- _Directions for this task_
Only lines holding the word "backbone" are wanted from the records; copy all of them.

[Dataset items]
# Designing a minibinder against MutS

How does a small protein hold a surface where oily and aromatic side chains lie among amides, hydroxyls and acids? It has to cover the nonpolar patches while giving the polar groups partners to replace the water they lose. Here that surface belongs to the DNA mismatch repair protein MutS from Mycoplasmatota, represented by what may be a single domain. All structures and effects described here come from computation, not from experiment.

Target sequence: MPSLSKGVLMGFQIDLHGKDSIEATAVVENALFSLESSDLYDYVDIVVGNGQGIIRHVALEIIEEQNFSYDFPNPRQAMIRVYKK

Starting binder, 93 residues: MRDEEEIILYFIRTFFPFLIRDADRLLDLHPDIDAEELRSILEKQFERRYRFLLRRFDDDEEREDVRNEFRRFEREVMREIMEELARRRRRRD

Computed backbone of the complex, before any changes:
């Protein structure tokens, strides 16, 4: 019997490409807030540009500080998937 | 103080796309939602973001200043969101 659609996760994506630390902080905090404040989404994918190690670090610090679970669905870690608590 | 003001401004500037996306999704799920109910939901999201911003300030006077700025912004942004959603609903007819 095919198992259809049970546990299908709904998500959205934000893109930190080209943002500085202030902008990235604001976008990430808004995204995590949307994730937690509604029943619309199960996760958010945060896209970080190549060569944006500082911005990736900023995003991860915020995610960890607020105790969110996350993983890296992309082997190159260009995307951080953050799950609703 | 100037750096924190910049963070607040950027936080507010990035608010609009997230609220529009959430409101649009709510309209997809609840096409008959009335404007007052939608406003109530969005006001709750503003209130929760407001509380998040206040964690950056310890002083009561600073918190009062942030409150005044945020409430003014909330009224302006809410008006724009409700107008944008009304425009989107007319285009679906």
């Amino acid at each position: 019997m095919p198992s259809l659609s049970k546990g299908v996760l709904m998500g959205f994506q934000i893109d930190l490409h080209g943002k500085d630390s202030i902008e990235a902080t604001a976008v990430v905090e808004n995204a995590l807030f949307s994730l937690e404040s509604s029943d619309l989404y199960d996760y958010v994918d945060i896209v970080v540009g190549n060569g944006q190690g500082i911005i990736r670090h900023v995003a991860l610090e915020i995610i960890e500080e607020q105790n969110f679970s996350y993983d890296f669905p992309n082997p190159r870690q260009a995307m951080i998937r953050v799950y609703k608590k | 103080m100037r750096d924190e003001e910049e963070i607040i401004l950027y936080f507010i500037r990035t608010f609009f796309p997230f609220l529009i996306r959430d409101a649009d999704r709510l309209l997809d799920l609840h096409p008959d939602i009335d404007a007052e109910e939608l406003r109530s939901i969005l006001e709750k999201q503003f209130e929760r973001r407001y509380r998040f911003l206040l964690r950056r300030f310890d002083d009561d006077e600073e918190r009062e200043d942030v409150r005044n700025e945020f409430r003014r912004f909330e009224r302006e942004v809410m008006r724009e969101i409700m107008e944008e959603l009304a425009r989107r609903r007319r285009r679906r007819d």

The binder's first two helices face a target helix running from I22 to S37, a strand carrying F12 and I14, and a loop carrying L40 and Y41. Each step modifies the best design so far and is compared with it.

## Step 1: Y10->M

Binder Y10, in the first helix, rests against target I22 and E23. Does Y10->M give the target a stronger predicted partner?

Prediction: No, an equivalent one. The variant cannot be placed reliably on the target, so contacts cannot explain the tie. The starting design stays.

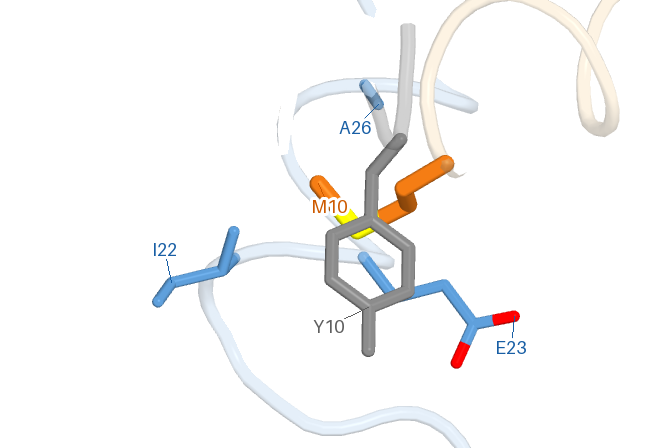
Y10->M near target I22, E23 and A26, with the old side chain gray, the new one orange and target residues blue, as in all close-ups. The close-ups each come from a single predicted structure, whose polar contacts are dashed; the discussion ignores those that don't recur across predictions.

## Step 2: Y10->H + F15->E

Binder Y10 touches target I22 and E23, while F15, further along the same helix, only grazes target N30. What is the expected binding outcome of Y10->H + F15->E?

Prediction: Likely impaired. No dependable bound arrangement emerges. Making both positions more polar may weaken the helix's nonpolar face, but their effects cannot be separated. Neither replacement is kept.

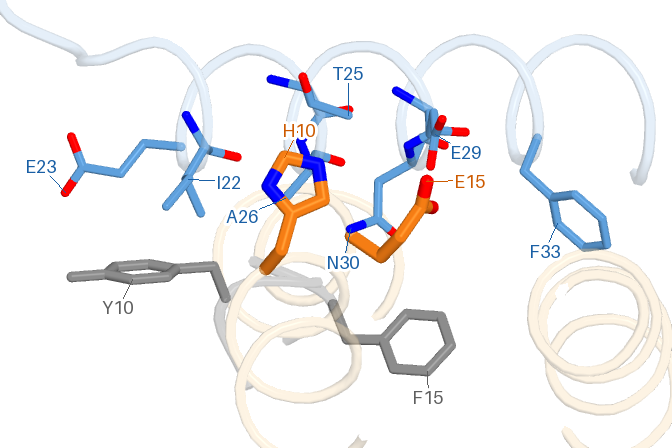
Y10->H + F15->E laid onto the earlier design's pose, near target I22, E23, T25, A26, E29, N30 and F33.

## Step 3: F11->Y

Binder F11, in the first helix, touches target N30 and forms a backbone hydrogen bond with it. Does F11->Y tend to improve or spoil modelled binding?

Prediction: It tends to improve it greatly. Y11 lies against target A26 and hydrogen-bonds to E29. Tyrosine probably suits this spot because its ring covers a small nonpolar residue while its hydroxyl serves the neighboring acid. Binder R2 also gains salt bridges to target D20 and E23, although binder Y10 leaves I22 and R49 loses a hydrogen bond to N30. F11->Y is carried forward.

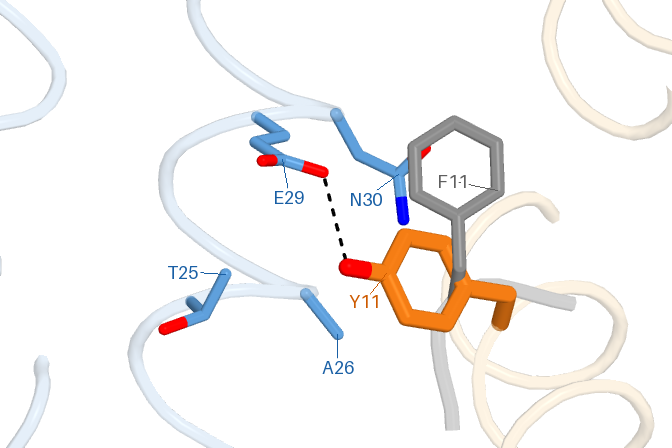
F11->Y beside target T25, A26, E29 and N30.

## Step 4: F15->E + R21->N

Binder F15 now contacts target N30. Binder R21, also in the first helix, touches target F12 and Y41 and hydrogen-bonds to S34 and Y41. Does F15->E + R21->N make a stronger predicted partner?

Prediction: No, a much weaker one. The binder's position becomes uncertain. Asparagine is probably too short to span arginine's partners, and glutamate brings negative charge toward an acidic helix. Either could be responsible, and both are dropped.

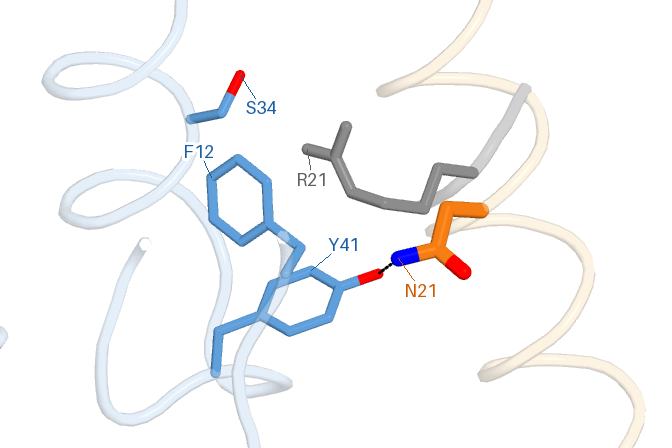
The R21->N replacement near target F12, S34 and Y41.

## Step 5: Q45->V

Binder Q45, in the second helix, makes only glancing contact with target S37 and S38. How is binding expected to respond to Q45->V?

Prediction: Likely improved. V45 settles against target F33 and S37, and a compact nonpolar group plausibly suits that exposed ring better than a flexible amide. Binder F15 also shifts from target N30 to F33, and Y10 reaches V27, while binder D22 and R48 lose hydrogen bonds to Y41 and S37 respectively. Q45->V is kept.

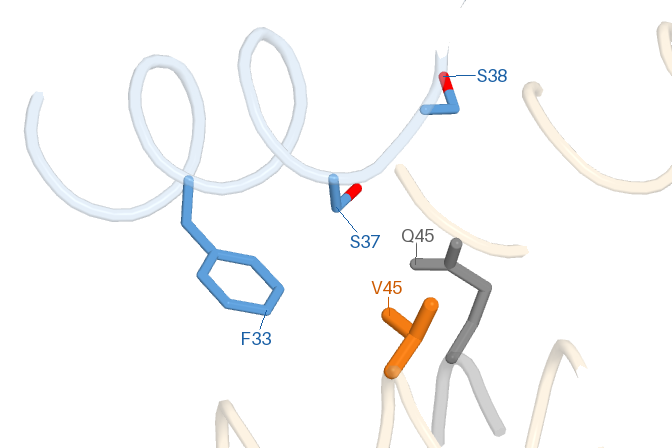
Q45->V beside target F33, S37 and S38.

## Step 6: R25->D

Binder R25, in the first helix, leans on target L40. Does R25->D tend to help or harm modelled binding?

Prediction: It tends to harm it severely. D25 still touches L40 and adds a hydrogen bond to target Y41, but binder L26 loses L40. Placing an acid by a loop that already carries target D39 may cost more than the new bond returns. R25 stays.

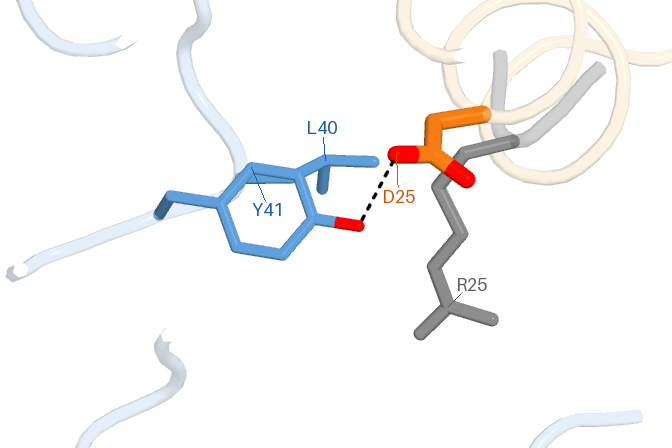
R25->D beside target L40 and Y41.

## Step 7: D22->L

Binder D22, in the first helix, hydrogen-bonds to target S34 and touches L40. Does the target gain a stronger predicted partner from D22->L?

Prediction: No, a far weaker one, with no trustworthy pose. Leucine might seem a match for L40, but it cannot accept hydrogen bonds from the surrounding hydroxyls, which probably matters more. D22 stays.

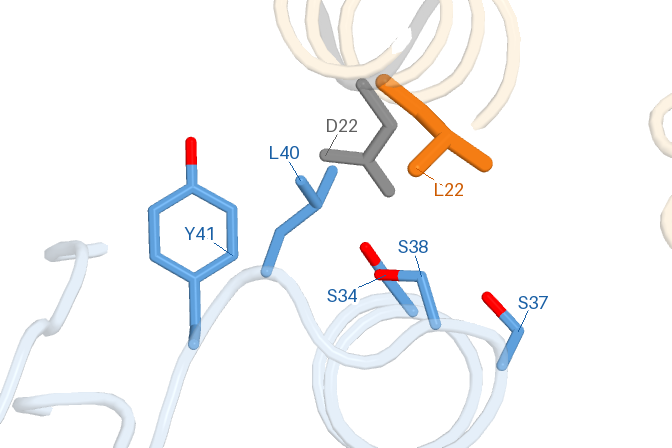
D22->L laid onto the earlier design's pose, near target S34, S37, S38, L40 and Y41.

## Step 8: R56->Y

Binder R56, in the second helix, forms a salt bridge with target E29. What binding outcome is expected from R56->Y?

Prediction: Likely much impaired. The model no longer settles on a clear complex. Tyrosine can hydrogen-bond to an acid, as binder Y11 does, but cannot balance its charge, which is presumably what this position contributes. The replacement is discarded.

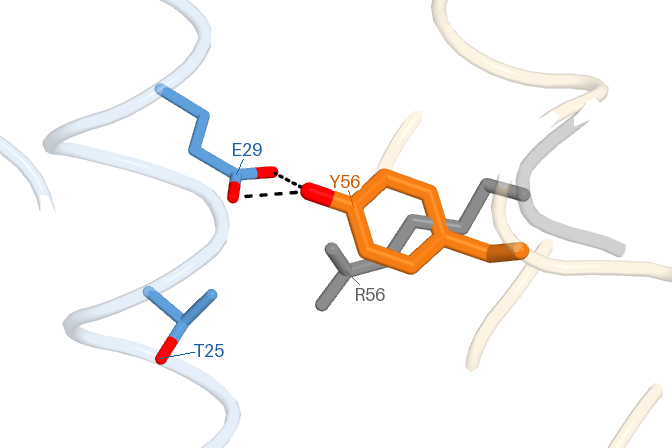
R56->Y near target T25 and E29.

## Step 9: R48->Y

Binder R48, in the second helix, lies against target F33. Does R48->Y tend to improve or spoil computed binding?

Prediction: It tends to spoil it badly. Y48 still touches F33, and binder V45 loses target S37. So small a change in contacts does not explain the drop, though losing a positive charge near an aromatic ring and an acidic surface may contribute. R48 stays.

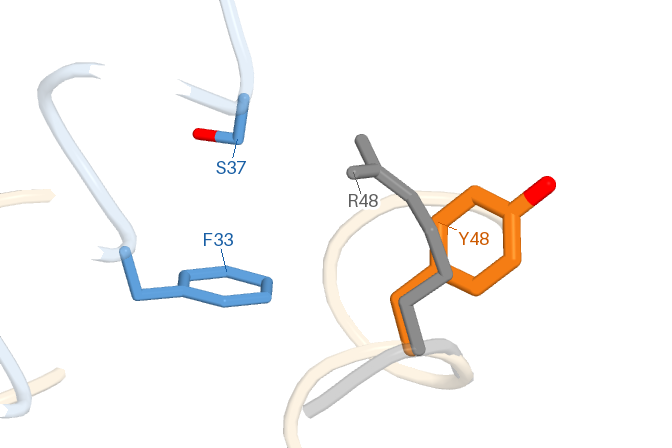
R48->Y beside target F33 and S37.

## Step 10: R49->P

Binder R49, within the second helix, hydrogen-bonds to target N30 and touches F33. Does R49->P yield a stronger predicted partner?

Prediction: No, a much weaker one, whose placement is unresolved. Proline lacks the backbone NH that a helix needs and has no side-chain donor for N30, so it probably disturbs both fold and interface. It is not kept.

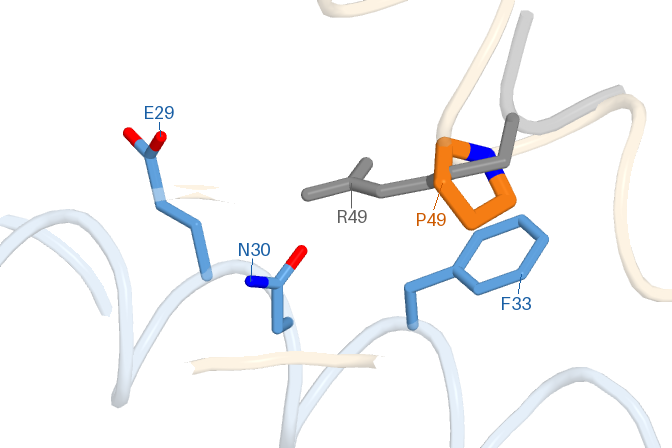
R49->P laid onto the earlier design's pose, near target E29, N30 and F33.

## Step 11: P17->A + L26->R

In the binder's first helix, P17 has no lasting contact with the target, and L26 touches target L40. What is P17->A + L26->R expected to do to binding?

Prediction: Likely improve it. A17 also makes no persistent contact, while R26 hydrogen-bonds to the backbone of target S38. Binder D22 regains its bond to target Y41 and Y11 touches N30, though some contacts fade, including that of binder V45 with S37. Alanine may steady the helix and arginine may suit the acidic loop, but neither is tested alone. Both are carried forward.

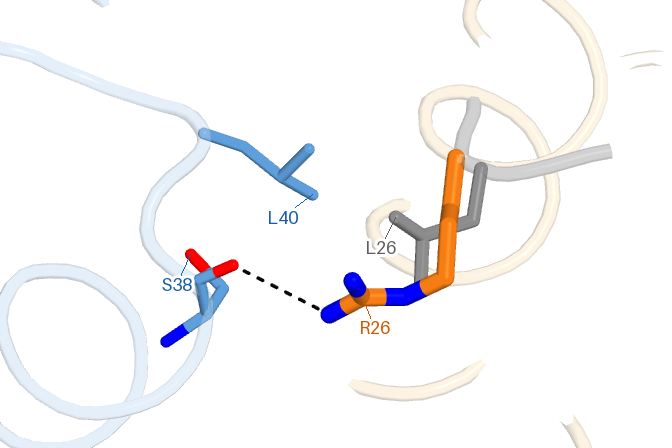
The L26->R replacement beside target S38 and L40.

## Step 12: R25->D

- _Exercise output_
Computed backbone of the complex, before any changes:
Binder F11, in the first helix, touches target N30 and forms a backbone hydrogen bond with it. Does F11->Y tend to improve or spoil modelled binding?
Prediction: No, a much weaker one, whose placement is unresolved. Proline lacks the backbone NH that a helix needs and has no side-chain donor for N30, so it probably disturbs both fold and interface. It is not kept.
Prediction: Likely improve it. A17 also makes no persistent contact, while R26 hydrogen-bonds to the backbone of target S38. Binder D22 regains its bond to target Y41 and Y11 touches N30, though some contacts fade, including that of binder V45 with S37. Alanine may steady the helix and arginine may suit the acidic loop, but neither is tested alone. Both are carried forward.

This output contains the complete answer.